For myself, I'd rather not wait until I am old and without my faculties to see if I can be kind. I feel fortunate that I have encountered what could be considered a technology in Zen to accelerate the maturing and wisdom that otherwise might have taken a lifetime to learn (if I was lucky). And it may still take a lifetime of training deeply to achieve these men's effortless state.
This only behooves me to dig as deeply as I can now. What this looks like is approaching training as life and life as training, and resolving to always look at myself and how I can change first. The more I do this, I find, the happier and more free I feel; and the brighter the twinkle in my own eyes.
Good to find your writing Cristina. "My premise today is that spiritual training can refine us to the point that we can be kind in this life and bring light to the world as long as we live." Yes! This is what we hope to offer at our temple - bringing folk into relationship with emptiness / fullness, and hopefully all becoming a little kinder in the process. Bowing from here 🙏🏻
"They only arrived at these end states by working the raw material of their lives..." This seems connected to the notion of Keizoku.
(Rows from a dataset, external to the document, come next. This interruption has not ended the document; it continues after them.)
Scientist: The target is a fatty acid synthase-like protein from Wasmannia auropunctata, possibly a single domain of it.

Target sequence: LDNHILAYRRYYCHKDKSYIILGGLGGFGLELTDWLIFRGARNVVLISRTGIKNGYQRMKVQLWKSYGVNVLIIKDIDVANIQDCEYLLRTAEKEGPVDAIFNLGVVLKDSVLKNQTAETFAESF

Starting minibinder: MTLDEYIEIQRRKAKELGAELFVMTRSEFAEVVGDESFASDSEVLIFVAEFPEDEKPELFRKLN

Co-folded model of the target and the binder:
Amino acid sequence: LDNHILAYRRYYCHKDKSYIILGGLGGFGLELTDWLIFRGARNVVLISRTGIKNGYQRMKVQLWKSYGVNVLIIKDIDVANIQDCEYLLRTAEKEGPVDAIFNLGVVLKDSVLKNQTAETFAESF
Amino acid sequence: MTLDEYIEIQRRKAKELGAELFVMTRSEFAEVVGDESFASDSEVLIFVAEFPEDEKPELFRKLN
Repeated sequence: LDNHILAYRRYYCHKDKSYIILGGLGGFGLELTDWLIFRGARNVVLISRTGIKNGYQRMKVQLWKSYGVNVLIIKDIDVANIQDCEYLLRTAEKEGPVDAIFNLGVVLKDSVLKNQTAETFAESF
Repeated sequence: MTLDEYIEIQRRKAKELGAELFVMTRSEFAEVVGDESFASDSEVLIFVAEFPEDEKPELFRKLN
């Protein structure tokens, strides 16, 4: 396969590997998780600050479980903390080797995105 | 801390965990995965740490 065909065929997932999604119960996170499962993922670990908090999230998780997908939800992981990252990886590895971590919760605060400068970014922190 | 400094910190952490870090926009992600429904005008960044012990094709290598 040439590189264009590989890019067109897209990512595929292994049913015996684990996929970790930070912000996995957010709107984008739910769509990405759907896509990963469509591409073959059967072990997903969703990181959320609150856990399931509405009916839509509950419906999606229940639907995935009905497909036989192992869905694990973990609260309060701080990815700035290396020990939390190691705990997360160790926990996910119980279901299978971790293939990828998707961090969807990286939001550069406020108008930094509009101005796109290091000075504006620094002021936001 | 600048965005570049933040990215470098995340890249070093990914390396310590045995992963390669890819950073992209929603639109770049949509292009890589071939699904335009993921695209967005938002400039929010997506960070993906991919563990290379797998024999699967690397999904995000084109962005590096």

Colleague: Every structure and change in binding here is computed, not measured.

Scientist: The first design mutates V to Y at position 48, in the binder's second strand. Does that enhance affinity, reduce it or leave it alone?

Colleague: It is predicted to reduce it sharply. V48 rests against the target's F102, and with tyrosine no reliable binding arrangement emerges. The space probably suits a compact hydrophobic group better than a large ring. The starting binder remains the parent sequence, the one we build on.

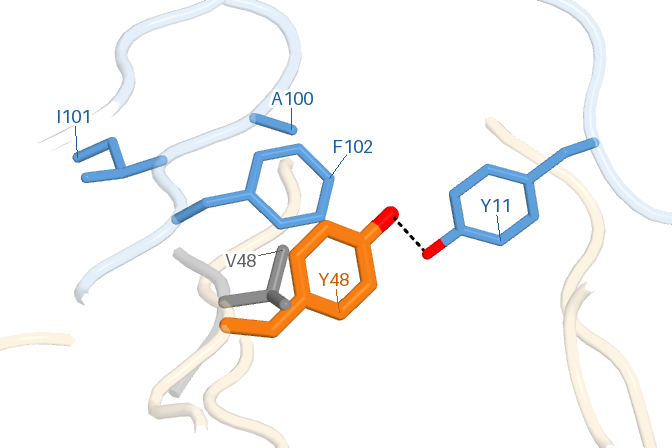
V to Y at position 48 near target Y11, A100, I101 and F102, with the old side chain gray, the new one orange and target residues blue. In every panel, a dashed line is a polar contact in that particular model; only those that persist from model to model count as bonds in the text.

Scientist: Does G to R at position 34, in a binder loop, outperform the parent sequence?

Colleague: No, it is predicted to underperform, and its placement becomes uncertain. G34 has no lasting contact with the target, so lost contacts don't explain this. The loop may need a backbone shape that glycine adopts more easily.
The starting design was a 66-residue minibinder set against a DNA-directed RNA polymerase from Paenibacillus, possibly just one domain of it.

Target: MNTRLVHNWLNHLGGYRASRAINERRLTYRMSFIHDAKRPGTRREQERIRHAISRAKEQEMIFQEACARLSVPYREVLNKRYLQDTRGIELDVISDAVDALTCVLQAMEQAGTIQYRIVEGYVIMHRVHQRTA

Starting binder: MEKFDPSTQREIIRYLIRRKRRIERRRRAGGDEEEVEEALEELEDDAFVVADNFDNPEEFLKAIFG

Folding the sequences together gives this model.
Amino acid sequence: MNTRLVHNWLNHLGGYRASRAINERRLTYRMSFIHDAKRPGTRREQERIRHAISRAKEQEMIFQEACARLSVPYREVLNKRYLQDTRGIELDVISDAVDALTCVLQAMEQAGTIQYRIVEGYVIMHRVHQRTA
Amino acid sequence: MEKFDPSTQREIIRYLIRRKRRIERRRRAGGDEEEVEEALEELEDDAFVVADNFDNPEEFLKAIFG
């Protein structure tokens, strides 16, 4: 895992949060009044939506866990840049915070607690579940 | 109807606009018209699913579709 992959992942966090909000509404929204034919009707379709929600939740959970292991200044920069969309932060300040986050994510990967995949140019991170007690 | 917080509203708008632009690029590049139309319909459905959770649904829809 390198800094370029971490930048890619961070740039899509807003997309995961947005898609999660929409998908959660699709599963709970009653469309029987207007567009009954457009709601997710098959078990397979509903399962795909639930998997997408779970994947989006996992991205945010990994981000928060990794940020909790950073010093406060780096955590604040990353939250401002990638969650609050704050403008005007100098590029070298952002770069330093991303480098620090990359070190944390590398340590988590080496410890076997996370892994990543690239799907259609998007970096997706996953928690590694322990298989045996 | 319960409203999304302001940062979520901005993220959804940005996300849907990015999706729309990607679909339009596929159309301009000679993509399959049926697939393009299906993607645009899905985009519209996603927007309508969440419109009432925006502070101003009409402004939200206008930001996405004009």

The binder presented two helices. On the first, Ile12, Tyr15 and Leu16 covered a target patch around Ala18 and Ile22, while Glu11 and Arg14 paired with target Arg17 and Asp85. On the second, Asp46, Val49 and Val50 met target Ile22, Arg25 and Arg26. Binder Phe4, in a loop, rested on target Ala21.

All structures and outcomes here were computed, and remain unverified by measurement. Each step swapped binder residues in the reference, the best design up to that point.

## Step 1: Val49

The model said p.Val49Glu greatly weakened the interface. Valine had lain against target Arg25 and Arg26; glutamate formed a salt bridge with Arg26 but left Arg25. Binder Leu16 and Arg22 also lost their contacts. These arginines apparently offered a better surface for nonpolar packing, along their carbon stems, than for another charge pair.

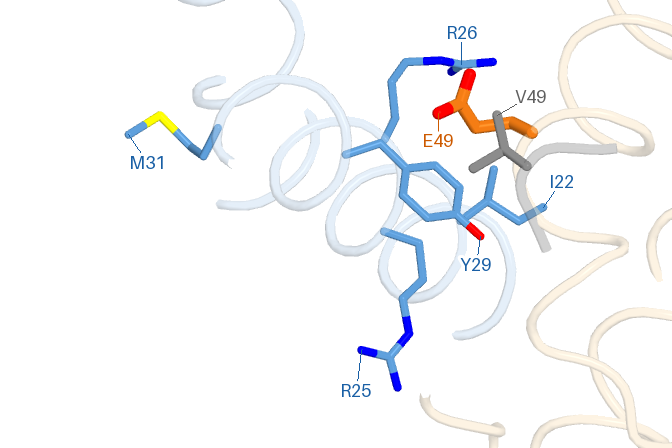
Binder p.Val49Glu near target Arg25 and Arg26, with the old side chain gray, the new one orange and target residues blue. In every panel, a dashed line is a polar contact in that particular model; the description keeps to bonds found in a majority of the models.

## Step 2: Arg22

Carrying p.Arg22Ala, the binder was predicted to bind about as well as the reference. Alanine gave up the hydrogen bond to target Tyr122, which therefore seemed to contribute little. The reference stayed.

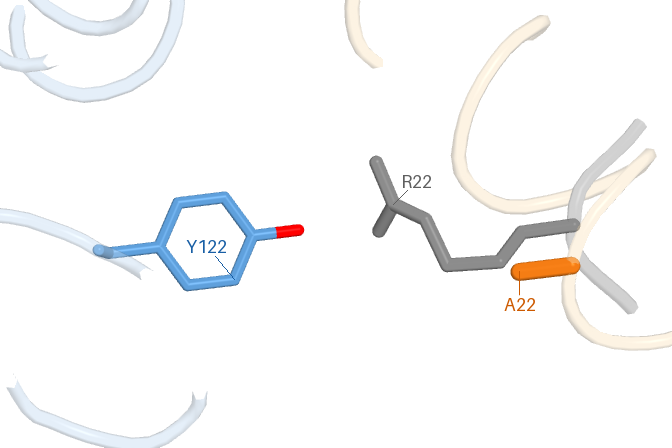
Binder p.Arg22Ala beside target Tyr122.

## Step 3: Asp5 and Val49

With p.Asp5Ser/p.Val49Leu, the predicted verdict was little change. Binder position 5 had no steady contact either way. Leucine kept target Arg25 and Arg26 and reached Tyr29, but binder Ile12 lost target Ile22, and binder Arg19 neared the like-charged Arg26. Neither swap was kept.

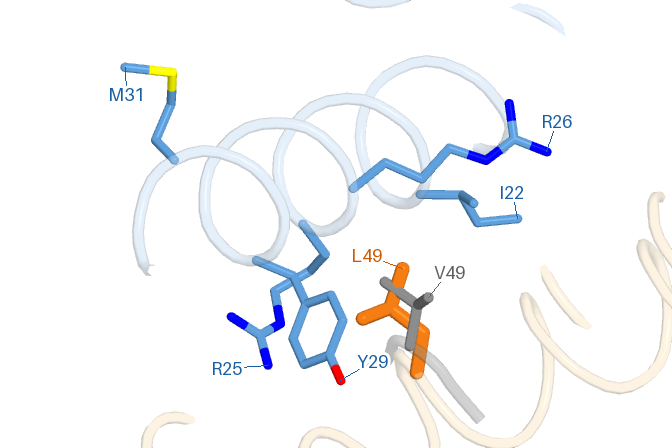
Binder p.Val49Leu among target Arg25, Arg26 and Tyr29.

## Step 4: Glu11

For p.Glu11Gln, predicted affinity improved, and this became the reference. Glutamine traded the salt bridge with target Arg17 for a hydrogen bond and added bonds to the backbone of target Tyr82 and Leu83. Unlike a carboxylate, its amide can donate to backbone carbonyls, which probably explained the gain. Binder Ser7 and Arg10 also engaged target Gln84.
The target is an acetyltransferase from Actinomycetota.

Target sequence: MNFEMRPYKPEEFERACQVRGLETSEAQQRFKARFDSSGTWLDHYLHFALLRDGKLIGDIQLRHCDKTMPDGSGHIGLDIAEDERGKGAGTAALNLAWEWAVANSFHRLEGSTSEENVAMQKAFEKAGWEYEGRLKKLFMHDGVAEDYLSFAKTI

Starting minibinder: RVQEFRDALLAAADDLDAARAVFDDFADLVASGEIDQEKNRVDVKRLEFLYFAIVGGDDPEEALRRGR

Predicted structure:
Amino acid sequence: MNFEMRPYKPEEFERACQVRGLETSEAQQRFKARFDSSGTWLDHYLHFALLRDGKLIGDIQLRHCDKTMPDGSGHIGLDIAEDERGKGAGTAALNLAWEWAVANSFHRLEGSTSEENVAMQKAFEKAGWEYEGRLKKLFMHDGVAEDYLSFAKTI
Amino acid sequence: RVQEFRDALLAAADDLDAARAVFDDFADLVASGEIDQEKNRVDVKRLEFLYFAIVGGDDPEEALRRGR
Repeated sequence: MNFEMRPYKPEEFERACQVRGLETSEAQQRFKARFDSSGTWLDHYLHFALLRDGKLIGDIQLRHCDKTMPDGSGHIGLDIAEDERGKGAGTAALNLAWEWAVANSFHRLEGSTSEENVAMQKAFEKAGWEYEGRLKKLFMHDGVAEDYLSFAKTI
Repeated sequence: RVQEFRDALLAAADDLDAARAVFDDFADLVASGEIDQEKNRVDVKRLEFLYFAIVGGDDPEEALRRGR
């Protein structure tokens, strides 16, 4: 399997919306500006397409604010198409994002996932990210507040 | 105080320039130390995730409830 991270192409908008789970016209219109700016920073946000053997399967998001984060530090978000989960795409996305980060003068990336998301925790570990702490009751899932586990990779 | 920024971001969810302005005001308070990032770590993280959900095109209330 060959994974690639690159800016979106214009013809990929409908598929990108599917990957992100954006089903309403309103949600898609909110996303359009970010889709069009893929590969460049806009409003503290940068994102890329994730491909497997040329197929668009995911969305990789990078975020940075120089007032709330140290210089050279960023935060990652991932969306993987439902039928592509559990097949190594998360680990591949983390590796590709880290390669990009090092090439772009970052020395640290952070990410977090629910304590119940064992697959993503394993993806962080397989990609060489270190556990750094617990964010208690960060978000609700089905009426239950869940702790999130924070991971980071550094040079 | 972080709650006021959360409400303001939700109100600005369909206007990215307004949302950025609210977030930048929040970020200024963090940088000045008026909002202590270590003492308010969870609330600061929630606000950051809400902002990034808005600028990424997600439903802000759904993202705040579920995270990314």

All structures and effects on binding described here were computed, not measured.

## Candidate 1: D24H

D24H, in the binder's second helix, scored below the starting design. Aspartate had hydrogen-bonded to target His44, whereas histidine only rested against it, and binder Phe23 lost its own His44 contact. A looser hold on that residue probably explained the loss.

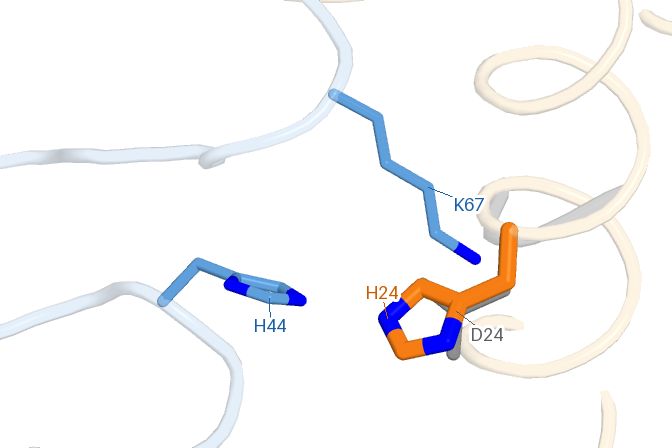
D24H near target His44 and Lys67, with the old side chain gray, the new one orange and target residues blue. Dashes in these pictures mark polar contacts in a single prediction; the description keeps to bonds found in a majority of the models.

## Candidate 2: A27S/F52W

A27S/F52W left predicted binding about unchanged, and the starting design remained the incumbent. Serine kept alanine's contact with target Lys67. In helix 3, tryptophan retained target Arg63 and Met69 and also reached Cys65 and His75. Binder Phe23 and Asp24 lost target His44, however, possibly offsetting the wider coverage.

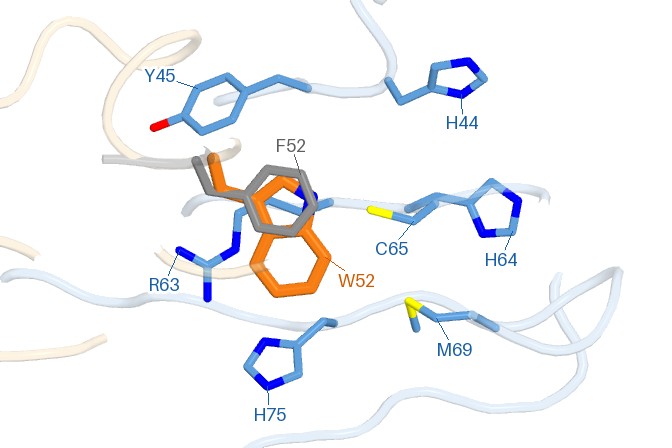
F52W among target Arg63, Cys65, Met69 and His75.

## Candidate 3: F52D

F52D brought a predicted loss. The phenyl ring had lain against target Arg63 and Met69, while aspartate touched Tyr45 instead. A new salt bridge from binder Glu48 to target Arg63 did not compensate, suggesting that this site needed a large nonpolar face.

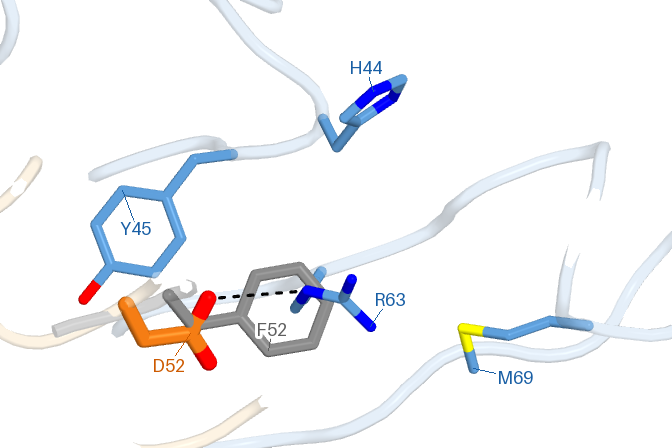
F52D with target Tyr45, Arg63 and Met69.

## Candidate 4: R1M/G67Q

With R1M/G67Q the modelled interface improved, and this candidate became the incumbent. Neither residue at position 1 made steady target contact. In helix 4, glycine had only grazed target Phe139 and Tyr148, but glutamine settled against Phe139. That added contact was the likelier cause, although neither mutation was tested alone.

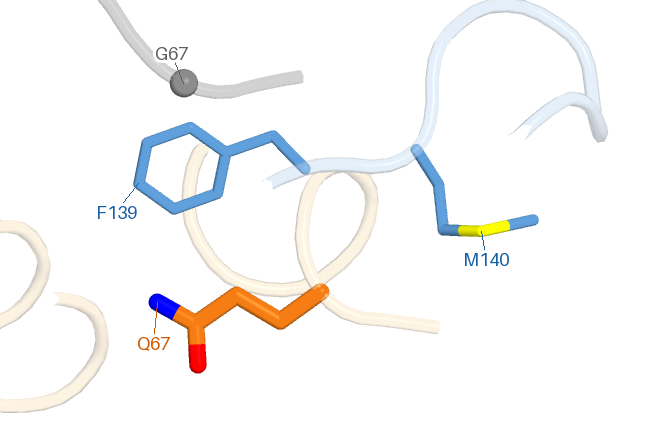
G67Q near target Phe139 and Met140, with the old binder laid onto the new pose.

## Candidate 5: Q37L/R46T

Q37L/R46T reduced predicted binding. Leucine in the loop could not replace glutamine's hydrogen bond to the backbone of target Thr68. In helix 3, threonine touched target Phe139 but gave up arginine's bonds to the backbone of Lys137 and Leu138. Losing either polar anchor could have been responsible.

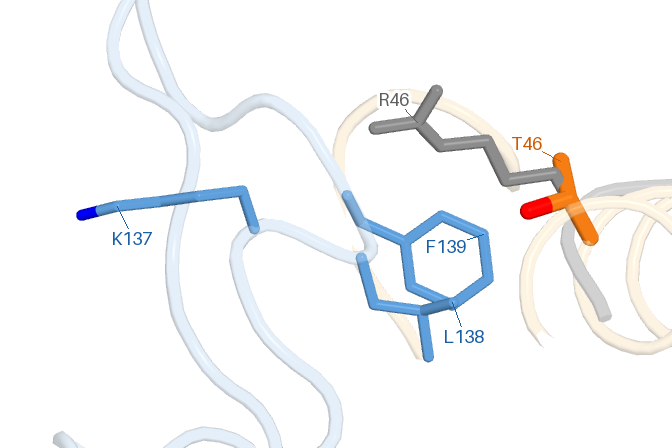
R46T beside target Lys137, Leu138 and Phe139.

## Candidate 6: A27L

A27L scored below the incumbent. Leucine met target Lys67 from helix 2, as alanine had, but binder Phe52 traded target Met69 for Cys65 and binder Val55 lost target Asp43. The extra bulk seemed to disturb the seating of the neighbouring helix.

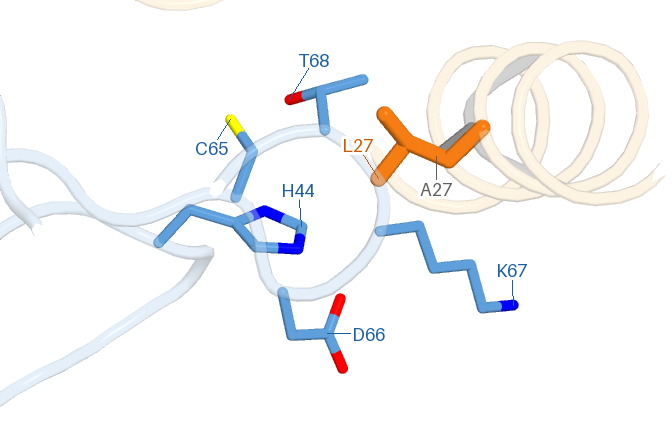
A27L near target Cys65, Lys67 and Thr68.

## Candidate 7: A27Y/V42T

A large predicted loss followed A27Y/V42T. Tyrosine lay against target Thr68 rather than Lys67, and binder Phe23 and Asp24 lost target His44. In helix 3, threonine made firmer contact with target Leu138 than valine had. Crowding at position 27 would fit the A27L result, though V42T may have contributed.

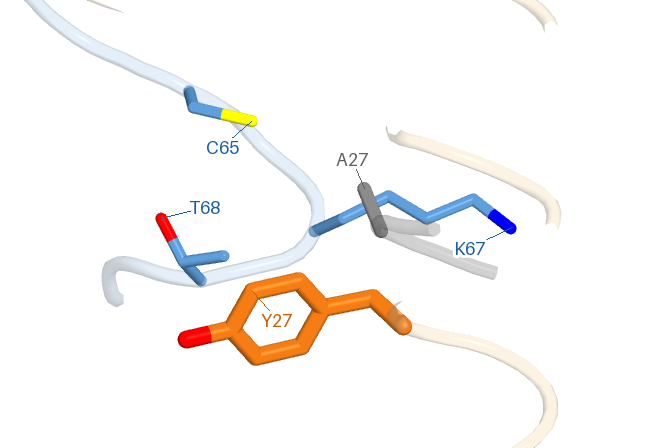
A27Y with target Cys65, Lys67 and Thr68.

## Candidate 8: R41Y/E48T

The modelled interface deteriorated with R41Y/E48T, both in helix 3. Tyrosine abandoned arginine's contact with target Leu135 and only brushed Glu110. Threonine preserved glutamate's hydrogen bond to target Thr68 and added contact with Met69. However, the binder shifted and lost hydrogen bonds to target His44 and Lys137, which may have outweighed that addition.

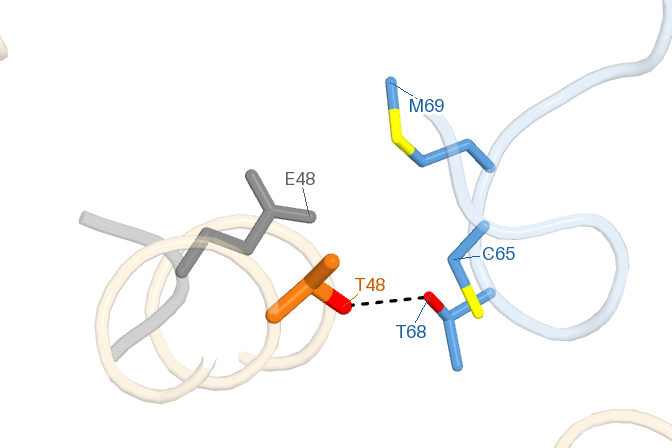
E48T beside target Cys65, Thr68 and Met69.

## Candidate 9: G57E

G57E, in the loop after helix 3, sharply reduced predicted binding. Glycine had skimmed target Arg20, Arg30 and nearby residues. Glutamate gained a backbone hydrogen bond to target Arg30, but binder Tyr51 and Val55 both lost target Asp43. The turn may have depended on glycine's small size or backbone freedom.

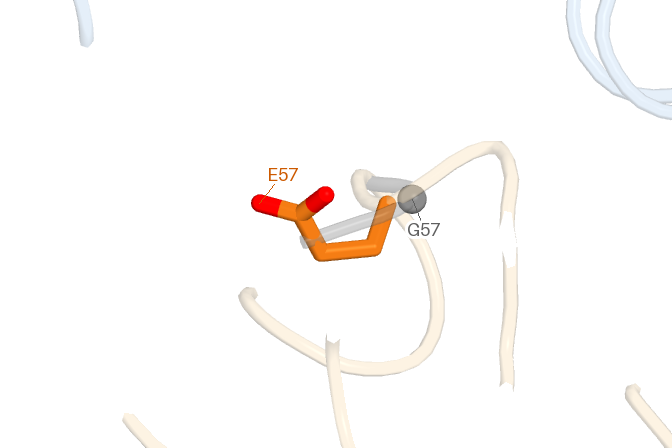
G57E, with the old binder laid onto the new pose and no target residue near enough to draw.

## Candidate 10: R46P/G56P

The older I get the more I realize the adage "use it, or lose it". Yet, in my experience it seems more than just keeping moving to allow your body to remain flexible and fluid, but continual effort or a practice of life as a way to burn everything up and naturally refresh the mind and spirit. I find, in glimpsed moments after training, that my concerns or problems of life have fallen away and I can be more present and embody joy naturally. It seems the folks you describe have found a longer, more sustained way to be--to just be. Thanks for another good read.